◆ Exercise prompt
After locating the line with "User: What is" in the data that follows, return it and every later line exactly, up to and including the line with "User: Tell me".

··········

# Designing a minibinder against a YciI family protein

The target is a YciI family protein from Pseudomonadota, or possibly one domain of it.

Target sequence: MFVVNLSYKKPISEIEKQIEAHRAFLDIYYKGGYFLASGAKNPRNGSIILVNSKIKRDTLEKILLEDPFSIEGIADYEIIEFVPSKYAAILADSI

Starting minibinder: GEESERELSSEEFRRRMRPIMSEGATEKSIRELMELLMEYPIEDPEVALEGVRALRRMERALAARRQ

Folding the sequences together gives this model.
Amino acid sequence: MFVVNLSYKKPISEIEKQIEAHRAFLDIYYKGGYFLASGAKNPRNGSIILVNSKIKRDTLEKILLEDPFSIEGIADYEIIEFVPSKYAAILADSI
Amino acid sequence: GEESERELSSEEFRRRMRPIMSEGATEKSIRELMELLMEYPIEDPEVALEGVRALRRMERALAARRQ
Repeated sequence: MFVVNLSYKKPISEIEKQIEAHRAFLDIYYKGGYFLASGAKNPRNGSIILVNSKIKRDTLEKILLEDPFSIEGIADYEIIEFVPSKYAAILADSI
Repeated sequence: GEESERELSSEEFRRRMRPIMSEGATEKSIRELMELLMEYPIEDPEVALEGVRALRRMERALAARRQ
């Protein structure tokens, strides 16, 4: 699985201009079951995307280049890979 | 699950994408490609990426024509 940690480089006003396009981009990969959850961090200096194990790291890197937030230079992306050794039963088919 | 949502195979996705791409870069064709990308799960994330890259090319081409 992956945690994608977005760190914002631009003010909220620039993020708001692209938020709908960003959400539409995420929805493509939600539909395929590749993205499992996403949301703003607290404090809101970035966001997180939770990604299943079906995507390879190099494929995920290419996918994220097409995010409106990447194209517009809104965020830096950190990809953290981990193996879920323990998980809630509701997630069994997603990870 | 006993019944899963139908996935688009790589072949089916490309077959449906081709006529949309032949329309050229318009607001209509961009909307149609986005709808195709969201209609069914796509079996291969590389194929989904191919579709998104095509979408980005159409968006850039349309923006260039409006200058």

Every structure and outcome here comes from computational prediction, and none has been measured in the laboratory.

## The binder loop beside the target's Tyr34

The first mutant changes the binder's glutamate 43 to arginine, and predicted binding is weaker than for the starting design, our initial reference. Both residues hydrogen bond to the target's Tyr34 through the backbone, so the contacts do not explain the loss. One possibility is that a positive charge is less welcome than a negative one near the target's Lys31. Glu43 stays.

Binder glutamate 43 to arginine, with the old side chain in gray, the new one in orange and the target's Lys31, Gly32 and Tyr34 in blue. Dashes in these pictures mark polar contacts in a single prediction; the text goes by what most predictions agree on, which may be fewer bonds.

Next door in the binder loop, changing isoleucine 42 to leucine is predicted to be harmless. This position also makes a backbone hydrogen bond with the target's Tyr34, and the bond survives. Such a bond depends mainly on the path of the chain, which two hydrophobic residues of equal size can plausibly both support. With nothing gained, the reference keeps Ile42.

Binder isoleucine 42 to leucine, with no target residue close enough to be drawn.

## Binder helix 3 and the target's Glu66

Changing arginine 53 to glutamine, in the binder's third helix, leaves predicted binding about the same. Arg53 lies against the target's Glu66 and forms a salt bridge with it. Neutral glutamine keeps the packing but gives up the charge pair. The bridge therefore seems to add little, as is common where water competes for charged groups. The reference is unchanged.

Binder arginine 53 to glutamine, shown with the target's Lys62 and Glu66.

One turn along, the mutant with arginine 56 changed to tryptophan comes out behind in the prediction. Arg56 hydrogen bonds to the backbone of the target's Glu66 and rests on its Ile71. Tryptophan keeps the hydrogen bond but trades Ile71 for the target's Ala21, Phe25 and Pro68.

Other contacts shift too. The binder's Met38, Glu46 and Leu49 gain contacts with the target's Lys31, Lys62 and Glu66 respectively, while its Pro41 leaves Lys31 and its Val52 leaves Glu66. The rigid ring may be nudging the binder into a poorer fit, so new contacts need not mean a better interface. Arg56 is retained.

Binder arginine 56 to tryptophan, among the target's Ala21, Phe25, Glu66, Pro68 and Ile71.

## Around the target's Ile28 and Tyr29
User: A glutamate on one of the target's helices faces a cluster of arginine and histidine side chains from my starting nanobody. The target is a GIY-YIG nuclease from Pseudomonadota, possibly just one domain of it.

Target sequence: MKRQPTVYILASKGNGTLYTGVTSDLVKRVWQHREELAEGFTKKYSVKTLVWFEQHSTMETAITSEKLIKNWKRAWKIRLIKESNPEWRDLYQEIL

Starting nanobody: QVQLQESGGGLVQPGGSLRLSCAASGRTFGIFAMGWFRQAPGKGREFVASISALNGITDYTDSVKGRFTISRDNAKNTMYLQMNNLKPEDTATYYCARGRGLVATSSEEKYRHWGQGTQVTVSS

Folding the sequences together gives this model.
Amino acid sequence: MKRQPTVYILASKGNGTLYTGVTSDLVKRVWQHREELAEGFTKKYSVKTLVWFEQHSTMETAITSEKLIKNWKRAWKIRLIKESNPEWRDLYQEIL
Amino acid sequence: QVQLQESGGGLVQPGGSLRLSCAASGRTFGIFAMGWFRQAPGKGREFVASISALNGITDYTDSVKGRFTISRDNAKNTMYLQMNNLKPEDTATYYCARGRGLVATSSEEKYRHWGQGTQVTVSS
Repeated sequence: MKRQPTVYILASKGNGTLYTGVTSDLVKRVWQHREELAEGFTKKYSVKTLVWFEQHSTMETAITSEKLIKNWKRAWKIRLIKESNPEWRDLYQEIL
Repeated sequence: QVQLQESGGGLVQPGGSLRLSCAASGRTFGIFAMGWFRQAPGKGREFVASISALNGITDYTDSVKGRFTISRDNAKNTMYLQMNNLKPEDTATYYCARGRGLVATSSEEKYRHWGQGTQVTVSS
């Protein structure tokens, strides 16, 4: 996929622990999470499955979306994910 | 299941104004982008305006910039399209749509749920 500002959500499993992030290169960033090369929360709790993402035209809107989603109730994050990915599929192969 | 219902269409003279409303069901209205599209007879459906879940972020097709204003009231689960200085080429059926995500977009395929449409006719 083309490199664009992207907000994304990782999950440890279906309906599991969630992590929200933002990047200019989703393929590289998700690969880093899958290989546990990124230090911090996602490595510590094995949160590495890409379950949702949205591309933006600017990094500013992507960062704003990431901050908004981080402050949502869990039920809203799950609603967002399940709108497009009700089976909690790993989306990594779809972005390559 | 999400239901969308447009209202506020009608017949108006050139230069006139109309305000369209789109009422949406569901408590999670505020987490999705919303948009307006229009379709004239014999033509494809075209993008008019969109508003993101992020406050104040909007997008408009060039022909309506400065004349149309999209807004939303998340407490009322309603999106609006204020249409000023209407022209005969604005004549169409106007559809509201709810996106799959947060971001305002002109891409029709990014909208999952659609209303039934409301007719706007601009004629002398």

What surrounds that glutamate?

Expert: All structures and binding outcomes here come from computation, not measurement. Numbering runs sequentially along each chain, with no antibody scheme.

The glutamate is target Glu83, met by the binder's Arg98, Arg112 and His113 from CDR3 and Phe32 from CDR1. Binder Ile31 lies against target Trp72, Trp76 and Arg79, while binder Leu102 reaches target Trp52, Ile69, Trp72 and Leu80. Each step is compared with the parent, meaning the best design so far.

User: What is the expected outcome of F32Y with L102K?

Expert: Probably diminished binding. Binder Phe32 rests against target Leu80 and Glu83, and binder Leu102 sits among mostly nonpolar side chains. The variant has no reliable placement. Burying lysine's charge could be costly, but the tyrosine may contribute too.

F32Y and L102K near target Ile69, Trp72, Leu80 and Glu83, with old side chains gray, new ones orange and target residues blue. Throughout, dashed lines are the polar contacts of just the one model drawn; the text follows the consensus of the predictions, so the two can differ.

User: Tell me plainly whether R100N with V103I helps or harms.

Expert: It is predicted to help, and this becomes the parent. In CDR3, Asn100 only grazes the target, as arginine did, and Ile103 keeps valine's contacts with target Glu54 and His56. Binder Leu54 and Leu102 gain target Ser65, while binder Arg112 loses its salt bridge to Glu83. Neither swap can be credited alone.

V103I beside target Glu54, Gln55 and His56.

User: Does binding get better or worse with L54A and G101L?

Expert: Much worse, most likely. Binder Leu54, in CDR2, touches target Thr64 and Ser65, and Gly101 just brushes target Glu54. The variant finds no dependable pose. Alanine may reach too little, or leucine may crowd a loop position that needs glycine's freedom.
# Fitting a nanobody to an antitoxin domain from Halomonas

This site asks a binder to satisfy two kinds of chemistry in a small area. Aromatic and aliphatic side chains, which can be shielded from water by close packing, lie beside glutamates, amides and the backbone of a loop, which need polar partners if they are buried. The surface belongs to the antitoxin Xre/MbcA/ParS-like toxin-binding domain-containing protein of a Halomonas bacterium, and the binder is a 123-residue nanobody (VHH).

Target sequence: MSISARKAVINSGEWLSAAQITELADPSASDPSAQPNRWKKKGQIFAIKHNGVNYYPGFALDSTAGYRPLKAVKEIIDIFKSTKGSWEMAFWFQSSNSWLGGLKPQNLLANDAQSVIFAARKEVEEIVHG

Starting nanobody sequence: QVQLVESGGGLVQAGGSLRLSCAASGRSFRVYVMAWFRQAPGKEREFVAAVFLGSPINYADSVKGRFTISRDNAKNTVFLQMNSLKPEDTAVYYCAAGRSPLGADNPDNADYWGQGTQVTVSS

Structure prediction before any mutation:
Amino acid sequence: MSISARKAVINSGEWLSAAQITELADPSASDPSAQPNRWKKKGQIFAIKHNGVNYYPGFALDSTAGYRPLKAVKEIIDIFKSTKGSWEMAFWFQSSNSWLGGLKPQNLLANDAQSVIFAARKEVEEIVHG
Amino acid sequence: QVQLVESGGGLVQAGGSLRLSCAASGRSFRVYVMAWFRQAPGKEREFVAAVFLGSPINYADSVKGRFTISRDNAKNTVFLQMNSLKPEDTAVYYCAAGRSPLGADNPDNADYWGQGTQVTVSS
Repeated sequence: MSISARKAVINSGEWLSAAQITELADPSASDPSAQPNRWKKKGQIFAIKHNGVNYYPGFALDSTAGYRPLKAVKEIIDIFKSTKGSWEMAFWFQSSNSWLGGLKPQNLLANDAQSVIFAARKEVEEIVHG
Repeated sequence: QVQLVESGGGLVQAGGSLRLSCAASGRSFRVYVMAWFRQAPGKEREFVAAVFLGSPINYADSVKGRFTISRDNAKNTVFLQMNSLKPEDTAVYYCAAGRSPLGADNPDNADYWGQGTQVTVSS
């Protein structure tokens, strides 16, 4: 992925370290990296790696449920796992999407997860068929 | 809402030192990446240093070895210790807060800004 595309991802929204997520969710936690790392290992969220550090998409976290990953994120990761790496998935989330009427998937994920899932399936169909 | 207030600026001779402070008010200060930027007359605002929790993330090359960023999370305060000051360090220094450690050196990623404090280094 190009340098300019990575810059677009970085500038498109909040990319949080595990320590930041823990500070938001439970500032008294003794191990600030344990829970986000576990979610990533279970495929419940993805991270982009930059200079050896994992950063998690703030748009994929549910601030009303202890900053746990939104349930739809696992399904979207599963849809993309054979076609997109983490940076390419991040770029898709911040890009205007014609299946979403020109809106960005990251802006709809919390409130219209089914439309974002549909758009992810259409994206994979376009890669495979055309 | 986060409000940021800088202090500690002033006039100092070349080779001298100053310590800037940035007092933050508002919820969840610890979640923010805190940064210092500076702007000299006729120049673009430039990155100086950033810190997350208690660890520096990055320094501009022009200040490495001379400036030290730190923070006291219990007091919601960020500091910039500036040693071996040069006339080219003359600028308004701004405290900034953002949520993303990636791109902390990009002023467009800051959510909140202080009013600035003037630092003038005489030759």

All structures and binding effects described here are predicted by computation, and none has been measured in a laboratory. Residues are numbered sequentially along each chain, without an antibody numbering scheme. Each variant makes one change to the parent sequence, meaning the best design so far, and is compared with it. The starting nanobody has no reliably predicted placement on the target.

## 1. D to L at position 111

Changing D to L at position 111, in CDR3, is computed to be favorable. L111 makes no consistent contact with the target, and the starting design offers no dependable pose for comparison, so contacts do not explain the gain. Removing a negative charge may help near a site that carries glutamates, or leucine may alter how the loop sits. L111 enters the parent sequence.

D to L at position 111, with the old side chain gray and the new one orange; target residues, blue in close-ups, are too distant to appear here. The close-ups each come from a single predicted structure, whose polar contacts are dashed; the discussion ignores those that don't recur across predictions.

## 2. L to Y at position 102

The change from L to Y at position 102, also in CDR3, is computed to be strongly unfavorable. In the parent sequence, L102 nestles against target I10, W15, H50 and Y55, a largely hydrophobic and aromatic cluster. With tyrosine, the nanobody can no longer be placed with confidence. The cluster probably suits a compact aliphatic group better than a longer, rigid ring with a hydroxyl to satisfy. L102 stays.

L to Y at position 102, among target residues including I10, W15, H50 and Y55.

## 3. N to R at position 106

··········

◆ Answer box
User: What is the expected outcome of F32Y with L102K?

Expert: Probably diminished binding. Binder Phe32 rests against target Leu80 and Glu83, and binder Leu102 sits among mostly nonpolar side chains. The variant has no reliable placement. Burying lysine's charge could be costly, but the tyrosine may contribute too.

F32Y and L102K near target Ile69, Trp72, Leu80 and Glu83, with old side chains gray, new ones orange and target residues blue. Throughout, dashed lines are the polar contacts of just the one model drawn; the text follows the consensus of the predictions, so the two can differ.

User: Tell me plainly whether R100N with V103I helps or harms.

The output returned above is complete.